Jack is a 1-year-old Labrador retriever. He is shiny, black, and full of energy. He is bouncing around my exam room wagging his entire body and soliciting attention from everyone. Each toy that I pull out is immediately picked up by Jack. He throws it up in the air and pounces on it as it falls to the ground. Eventually, he takes the time to lie down and tear the toy to bits.
So, why write about Jack? He seems pretty normal right? Well, he was adopted last Christmas by a retired couple. They also have an older Labrador retriever who is, of course, "perfect." Jack's destructive nature made his owners pick up the phone and make an appointment with me. Whenever destructive behaviors are bad enough to make an owner call me, I always want to rule out separation anxiety. Separation anxiety is extreme stress and distress when the dog is virtually or actually separated from the owners.
But, that is not Jack's problem. Jack is happy to pick things up and destroy them right in front of his owners. If he is lying down, he just rolls over, grabs a chair leg in his mouth and starts chewing. This all began as a normal behavior when Jack was a puppy. Because the owners were used to living with an older dog, they had forgotten what it was like to live with a puppy. Puppies need lots of stimulation, and Jack needs 2 or 3 times the stimulation that an average Labrador Retriever puppy would need. Because Jack was not well exercised, didn't go to training classes, and did not have near enough toys, he learned that the best way to expend his energy is to find something in the house to chew on. A secondary payoff that he hadn’t anticipated was that the owners would give him loads and loads of attention just for grabbing their things and running off with them. Now, Jack is not only destructive, he's also a thief.

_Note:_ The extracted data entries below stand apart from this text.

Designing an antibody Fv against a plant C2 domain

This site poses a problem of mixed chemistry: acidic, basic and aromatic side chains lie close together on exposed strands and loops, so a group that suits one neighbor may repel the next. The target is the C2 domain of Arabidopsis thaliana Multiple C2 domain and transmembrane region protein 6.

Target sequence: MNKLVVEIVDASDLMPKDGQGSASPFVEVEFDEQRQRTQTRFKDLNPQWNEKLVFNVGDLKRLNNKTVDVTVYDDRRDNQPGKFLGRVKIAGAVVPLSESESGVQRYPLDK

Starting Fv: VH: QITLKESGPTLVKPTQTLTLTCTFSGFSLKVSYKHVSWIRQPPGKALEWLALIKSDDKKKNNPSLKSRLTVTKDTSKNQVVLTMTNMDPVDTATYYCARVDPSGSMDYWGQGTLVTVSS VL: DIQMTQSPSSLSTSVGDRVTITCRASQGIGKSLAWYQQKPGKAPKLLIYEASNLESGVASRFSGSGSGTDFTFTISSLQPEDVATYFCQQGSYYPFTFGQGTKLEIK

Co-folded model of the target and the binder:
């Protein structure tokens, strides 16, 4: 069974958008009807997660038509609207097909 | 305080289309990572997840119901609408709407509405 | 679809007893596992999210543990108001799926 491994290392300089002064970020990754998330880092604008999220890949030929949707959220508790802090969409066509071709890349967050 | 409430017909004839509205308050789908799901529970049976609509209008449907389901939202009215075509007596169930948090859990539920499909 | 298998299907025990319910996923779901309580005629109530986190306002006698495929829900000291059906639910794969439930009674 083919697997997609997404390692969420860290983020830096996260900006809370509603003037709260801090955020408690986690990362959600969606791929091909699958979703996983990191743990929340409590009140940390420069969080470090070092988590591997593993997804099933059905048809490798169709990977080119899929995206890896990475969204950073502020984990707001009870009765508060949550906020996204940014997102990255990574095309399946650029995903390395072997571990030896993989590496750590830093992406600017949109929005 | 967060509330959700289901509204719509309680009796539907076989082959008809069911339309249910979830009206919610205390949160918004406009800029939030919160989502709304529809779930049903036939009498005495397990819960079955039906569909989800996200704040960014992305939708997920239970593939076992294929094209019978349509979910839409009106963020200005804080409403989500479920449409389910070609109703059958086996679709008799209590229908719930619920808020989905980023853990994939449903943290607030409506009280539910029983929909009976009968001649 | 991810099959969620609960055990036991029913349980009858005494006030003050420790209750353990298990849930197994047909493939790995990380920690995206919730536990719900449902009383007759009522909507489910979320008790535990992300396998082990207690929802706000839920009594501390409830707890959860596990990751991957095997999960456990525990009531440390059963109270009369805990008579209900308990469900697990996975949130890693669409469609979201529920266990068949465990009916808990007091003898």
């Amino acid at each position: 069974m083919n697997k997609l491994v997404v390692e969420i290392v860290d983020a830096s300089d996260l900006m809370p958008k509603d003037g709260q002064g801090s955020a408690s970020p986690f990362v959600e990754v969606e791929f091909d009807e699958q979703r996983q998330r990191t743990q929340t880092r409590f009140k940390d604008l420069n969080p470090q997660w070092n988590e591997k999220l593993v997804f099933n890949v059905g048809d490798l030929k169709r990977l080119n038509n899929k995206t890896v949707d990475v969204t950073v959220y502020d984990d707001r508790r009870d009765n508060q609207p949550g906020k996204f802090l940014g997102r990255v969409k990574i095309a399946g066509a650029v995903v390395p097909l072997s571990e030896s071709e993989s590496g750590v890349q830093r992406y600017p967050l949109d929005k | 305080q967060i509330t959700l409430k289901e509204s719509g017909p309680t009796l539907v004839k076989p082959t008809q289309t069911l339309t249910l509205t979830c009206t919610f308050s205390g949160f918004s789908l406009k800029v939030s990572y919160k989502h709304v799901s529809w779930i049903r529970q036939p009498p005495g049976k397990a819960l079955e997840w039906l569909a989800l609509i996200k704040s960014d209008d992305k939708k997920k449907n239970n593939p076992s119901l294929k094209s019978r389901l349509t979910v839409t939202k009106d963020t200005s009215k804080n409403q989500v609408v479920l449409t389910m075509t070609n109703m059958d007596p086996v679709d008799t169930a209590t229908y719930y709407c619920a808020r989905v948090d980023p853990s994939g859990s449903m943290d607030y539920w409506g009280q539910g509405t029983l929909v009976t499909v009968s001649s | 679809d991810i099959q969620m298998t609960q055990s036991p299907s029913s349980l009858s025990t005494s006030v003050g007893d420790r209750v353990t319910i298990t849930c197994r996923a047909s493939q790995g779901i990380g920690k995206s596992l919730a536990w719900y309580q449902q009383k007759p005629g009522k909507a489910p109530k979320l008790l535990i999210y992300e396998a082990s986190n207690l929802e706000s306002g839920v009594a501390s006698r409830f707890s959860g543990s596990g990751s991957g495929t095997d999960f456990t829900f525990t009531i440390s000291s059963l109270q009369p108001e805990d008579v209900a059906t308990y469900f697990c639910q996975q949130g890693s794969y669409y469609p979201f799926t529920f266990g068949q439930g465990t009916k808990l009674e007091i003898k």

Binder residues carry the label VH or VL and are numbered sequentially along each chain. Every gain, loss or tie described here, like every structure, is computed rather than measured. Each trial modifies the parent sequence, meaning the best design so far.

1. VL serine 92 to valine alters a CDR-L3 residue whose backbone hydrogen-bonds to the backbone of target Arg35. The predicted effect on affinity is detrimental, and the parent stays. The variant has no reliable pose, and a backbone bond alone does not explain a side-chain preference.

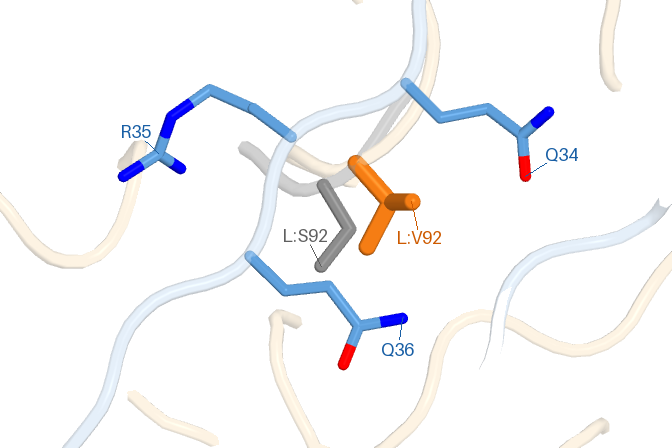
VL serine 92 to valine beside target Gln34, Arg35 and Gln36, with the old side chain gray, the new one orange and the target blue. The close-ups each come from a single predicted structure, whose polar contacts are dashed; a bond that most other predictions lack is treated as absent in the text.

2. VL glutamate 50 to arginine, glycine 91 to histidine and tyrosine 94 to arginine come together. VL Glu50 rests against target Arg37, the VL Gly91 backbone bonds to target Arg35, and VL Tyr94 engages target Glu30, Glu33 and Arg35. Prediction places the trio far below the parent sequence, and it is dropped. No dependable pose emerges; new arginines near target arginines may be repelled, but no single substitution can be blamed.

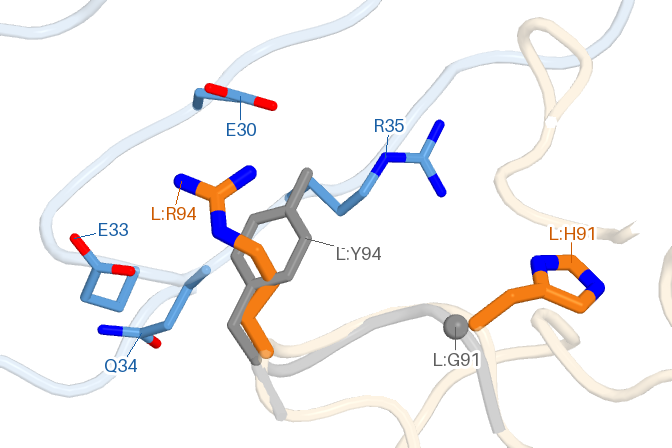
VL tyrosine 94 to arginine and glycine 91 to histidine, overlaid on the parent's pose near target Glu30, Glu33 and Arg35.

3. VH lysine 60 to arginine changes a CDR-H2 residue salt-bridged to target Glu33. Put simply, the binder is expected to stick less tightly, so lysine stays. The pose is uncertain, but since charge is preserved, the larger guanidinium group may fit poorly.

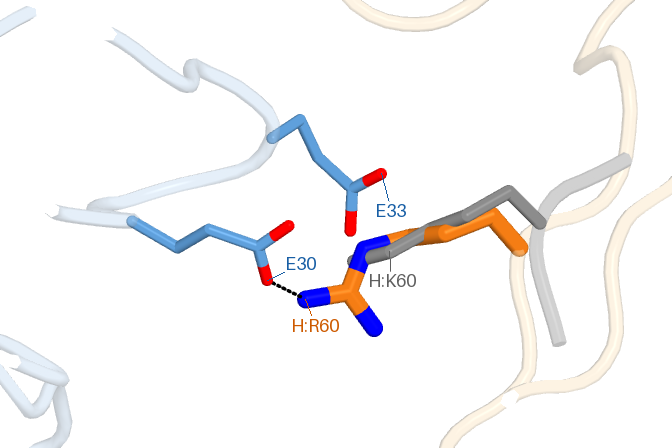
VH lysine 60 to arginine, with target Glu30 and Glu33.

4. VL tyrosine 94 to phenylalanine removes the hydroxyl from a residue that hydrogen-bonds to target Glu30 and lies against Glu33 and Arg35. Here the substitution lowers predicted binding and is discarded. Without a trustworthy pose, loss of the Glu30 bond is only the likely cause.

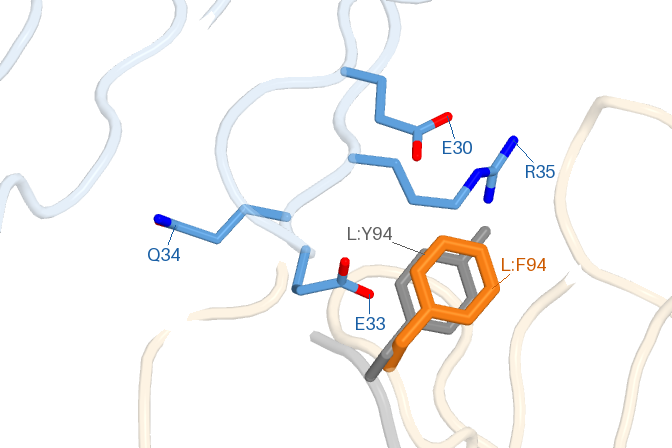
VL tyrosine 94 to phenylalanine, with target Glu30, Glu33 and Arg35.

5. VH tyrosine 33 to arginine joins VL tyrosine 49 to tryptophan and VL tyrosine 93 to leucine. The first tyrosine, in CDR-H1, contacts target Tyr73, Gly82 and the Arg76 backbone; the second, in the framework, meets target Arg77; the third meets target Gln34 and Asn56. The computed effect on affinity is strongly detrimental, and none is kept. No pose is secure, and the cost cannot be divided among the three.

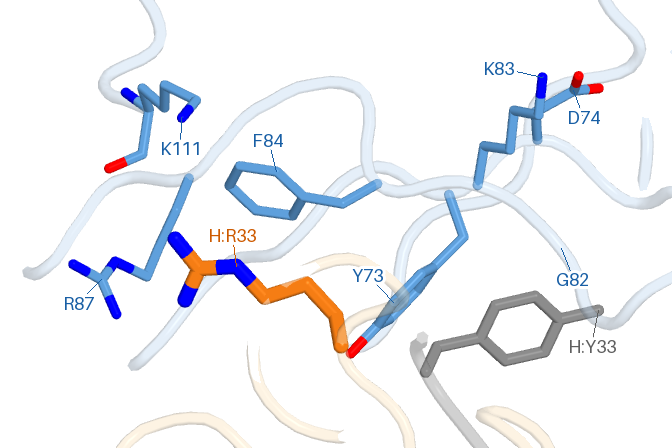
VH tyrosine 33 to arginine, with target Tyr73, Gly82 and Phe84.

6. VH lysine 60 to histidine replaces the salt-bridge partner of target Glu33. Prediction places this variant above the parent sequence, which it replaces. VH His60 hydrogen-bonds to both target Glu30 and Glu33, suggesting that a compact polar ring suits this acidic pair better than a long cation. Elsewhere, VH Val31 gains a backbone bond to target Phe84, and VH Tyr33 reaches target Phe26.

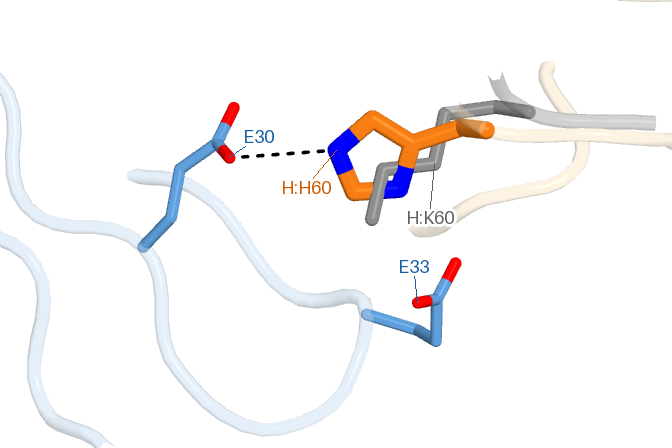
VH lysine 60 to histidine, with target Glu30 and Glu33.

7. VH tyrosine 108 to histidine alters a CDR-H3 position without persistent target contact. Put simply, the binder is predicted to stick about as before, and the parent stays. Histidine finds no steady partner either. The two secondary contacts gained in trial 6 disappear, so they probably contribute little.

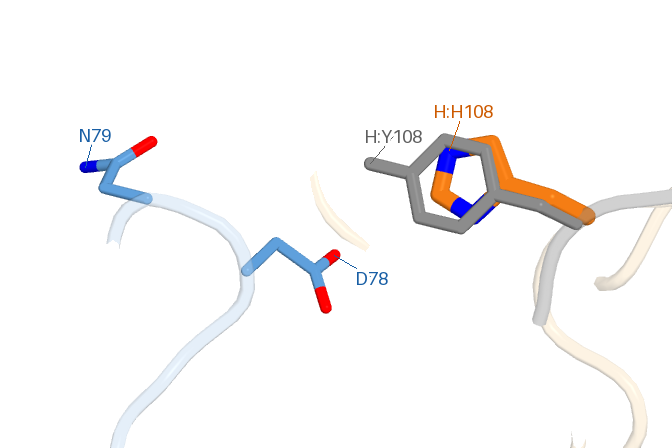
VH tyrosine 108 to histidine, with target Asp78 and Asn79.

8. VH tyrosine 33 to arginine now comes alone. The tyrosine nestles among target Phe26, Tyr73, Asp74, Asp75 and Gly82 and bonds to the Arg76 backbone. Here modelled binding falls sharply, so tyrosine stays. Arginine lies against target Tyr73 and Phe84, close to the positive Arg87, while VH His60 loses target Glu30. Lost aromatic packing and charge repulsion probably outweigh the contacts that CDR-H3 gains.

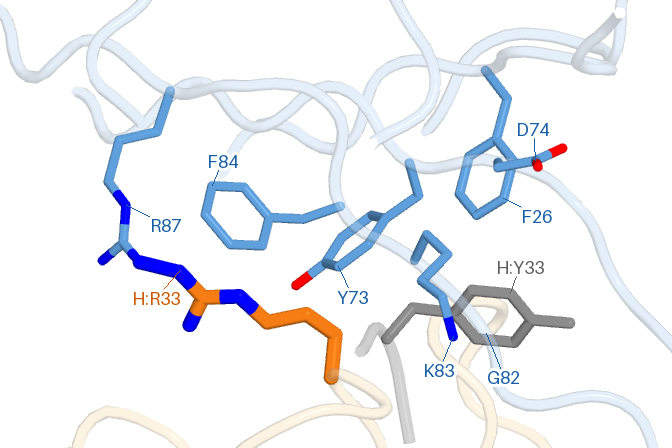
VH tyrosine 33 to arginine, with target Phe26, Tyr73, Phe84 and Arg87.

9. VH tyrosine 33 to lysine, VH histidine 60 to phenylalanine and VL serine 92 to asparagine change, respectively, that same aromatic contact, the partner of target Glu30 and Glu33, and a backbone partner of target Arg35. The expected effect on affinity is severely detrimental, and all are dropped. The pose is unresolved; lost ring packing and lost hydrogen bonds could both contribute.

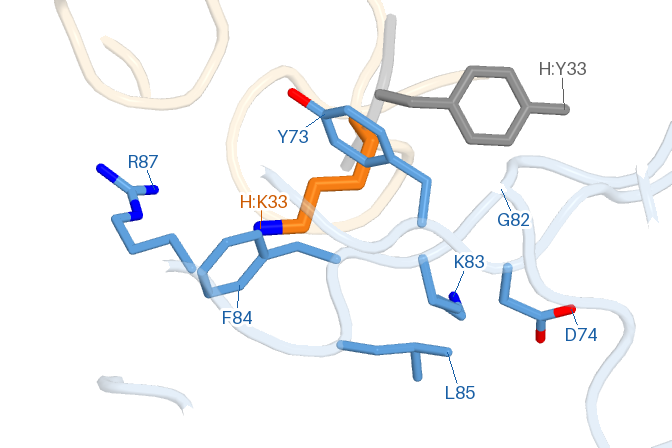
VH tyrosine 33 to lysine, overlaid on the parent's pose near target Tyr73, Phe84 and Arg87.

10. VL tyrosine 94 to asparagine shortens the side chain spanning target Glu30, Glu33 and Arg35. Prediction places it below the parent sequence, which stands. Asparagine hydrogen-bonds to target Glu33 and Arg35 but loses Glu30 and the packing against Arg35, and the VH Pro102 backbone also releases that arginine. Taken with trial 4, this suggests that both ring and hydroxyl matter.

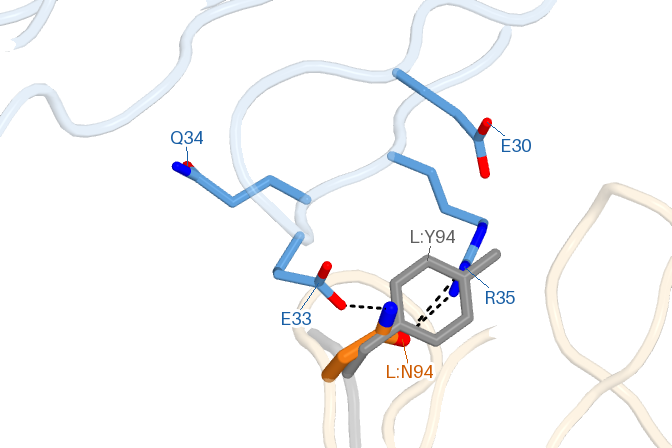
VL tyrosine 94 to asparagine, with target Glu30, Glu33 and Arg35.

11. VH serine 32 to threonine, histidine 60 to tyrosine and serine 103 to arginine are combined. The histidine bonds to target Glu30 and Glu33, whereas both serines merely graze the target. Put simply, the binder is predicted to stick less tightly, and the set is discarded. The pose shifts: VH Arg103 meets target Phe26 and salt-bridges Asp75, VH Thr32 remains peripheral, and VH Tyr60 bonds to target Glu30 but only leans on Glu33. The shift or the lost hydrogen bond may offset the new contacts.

To set Jack back on track, we focused on enrichment, supervision, boundaries, ignoring negative behaviors, and reinforcing positive behaviors. This week we'll talk about enrichment.
Jack's owners said the same thing that 99.9% of all owners say when I begin to talk about enrichment: "My dog has lots of toys." And I always say the same thing: "I'm sure he does. However he has slobbered, torn up, and rolled around with every single one of them already so they're not very interesting anymore."
This reminds me of a night when my husband and I were getting ready to go out. My husband stood behind me as I stood in my closet staring at my shoes. I turned back to him and said, "I just don't have any shoes to wear." As he looked down at all of my shoes lined up neatly in boxes with pictures taped to the outside, he exclaimed with disbelief, "What? Look at all those shoes!"
To my husband, I had lots of shoes. But to me, they were old, worn, and very uninteresting. Dogs feel the exact same way about all those old toys sitting in the toy-box. To combat that boredom, follow the suggestions below.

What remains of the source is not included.